WP2.2. action: Innovative designing method respectful to traditional goals.
The technical performances (efficiency/power density for instance) of such modular systems will be therefore evaluated. If the technical performances are among the standard PE engineer’s parameters, several “alternative” design objectives will be considered and confronted to the industry design and manufacturing constraints. The product design material and energy flow inventory will be therefore captured to assess the environmental impacts. To this purpose, the WP3 will help the integration of the causeconsequence effects in product design scenarios specifications concerning the environmental issues. Perhaps an environmental burden will be identified by this performance optimization, requiring another iteration (lab-industryintegration) process. Seeking for relevant indicators in PE converters will require forecasting or even “recording” devices and/or converters’ mission profiles over usage lifetime. An appropriate integration of sensors and “recorders” will be critical at this step. The Life Cycle material and energy flow Inventories (LCI = Life Cycle Inventories) of the designed devices from extraction of raw materials to end of life treatments will be quantified. The manufacturing and use stage will be contextualized by OSCARO Power and EATON feedbacks. The usage behavior characterized in several contexts will be crucial for the WP3 to deliver relevant environmental assessments to support “circular” systems implementation during the design process of such devices.

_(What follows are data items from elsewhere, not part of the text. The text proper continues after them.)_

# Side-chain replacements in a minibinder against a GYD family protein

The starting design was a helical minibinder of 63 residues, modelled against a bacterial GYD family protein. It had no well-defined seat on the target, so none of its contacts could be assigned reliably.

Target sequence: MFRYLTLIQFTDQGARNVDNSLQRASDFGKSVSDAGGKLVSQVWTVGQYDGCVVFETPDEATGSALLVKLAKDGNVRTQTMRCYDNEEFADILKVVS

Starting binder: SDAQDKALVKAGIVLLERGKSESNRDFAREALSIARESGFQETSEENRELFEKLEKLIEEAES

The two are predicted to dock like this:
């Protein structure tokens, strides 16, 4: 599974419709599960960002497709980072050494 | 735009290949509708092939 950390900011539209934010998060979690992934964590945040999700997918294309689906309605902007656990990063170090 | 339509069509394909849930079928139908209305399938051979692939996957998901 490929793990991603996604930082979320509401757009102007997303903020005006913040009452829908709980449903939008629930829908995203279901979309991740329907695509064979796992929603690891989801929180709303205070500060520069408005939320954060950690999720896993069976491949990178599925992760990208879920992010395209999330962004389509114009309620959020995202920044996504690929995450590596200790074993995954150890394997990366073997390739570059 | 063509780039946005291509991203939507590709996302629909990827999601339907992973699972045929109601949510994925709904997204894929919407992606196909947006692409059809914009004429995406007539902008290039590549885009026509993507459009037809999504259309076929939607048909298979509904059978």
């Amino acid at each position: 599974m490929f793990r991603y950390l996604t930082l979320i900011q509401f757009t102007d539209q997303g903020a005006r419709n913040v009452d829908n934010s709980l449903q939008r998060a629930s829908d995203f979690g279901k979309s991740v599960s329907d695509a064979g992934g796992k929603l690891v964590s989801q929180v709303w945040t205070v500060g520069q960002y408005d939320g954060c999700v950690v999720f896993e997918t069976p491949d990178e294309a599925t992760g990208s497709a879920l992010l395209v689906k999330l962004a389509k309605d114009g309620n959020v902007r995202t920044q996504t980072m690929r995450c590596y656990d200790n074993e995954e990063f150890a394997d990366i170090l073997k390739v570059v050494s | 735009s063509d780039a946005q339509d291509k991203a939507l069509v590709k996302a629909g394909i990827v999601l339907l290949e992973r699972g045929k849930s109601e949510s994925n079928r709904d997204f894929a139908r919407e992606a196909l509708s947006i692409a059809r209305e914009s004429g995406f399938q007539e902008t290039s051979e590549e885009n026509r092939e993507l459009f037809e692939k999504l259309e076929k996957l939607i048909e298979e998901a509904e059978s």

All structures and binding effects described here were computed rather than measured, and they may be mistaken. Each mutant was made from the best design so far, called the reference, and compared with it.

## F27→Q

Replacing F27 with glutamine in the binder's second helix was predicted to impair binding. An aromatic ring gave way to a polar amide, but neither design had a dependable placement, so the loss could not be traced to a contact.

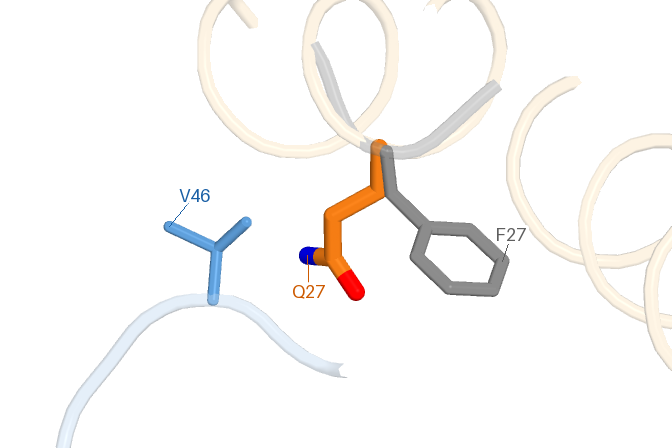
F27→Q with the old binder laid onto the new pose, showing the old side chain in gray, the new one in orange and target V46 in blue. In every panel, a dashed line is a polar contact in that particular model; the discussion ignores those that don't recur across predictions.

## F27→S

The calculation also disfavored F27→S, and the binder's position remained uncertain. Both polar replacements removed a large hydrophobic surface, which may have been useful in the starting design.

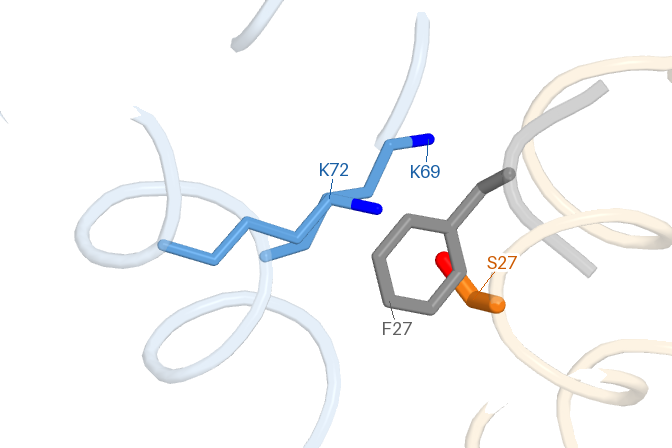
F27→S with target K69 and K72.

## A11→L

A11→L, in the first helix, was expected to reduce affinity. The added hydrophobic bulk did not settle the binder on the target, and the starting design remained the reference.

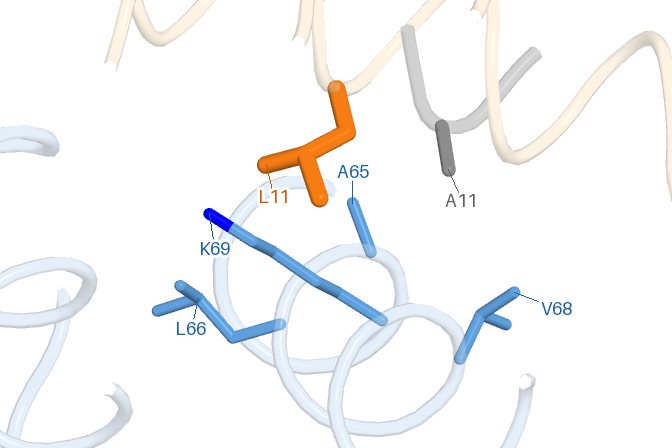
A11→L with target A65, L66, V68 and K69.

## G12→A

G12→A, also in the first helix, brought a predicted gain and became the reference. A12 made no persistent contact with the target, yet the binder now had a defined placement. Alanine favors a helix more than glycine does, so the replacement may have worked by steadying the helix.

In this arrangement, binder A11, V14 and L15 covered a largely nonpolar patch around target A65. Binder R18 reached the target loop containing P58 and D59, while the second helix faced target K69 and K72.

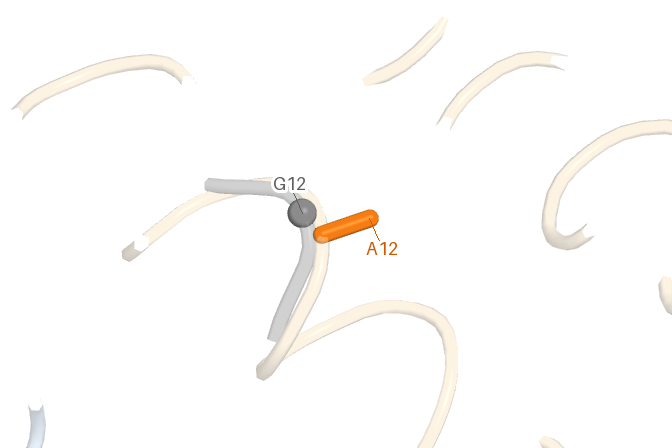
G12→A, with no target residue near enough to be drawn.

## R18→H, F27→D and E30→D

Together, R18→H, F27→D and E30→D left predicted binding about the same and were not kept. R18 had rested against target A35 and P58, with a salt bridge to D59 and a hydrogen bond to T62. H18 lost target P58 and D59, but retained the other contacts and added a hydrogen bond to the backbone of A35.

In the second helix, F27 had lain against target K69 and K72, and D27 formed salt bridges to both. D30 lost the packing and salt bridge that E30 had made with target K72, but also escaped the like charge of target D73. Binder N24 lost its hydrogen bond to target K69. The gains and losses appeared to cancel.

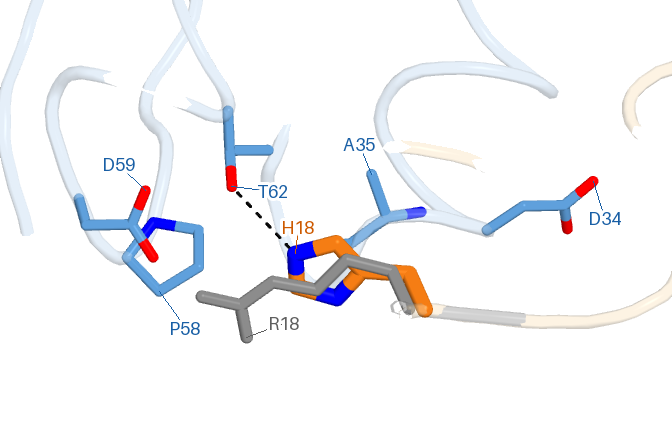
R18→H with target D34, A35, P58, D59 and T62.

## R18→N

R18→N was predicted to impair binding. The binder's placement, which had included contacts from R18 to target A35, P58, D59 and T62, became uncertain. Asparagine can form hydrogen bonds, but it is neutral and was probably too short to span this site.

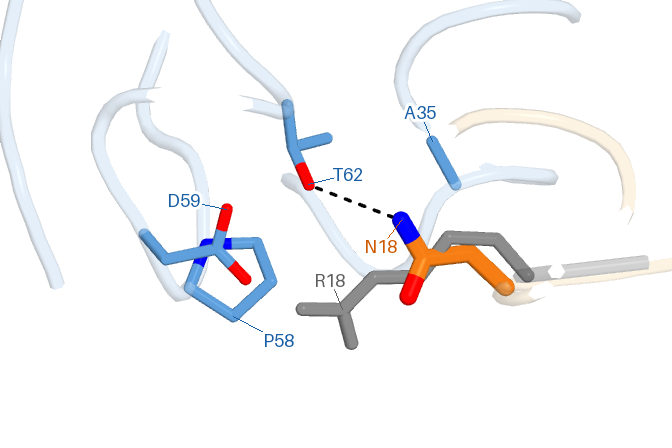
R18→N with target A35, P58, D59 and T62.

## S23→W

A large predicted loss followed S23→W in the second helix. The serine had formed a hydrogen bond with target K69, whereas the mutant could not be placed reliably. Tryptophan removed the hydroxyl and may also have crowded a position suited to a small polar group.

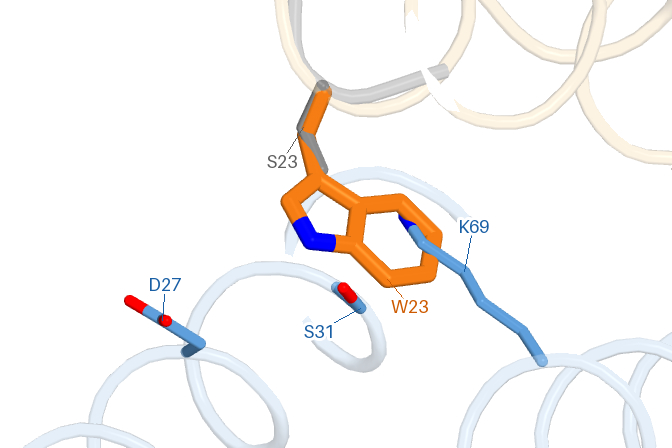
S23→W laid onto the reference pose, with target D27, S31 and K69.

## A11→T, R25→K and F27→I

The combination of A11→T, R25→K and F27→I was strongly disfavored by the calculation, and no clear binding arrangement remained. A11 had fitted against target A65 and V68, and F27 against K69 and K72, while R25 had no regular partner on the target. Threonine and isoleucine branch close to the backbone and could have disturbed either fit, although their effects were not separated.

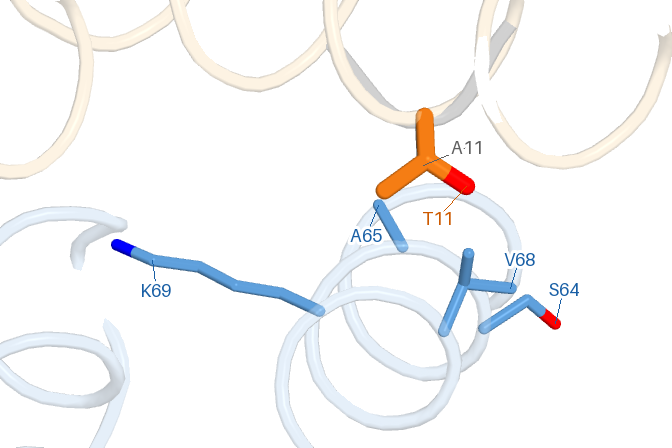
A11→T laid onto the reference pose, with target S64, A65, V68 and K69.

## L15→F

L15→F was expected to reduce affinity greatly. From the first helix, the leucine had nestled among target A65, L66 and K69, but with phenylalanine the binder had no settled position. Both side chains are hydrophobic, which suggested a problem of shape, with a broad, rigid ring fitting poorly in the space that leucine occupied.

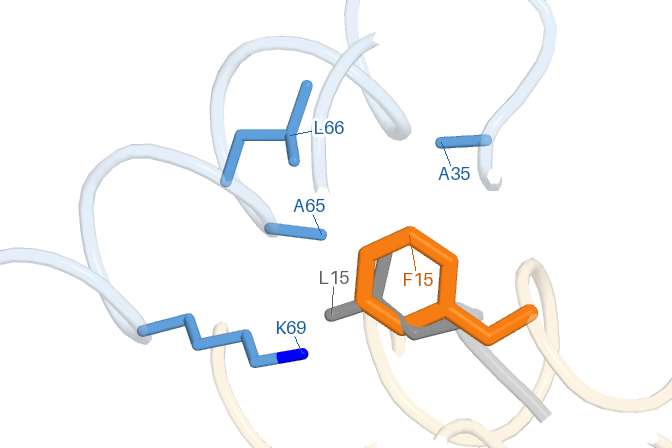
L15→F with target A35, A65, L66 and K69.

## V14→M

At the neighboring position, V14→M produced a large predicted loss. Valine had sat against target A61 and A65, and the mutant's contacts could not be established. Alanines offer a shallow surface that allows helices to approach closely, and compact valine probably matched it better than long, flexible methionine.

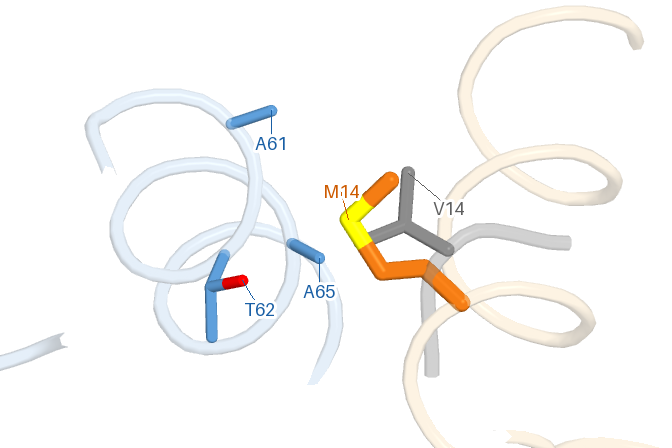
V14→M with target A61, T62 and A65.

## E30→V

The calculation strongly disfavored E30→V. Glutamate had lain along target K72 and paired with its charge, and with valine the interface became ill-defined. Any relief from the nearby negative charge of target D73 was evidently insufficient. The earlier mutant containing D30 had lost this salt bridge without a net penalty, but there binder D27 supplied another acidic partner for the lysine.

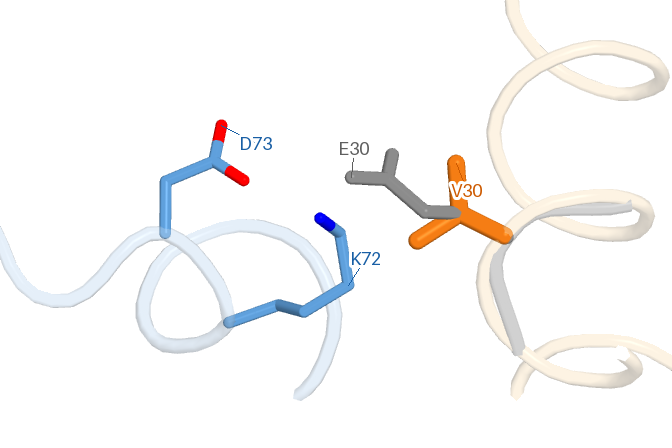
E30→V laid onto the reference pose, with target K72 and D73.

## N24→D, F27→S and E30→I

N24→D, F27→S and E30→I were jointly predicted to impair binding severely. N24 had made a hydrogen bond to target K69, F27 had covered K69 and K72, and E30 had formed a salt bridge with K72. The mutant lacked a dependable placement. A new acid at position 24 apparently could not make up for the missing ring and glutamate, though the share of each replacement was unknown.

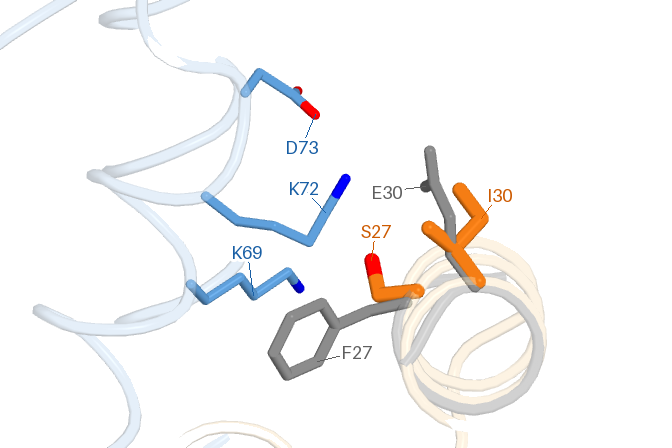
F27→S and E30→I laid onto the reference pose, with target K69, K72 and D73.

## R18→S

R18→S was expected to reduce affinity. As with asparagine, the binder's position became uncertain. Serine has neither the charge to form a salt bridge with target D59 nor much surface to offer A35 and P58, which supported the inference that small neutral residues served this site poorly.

WP2.3. action: Entering Power Electronics toward circularity
Integrating the design constraints in terms of partial or full- automated disassembly will be then considered according to the WP4 work. The impact of physical proximity constraints, to ease robot access, as well and an appropriate interconnection for an efficient assembly and dis-assembly on converter characteristics will be investigated. All this work will support the Proof(s) Of Concept (POC) realizations. The POC will be benchmarked in WP5 with respect to the a), b), c), d) scenarios mentioned in first sections. The design systems requirements will be specified considering the environmental consequences. The specification are providing the LCI required to elaborate the attributional life cycle assessments per products or sub-systems envisaged in the different life cycle scenarios. Guidelines will be therefore formulated to design products that minimize the environmental impacts considering the standardization and life cycle scenarios. The project ambition however targets higher value environmental impact assessments to better support designers in designing PE products in future usage scenarios and contexts that are yet not operating. Preparing the work for conducting some consequential LCA is therefore also envisaged before the end of the project.
The expected deliverables for the WP2
An in depth analysis of power electronics standardization and modularity with respect to the standard objectives/specifications in the field, as well as the integration of the environmental issues objectives toward circular economy. Life cycle inventory capitalization per standard systems for a given functional specification will be provided. Design guidelines in order to select and/or design components, place and route, select manufacturing processes that are in favor of circularity, making efforts to ease repair, reuse and recycle will be provided. The LCI for consequential LCA will be elaborated to influence the decision makers during the value chains of the envisaged scenarios.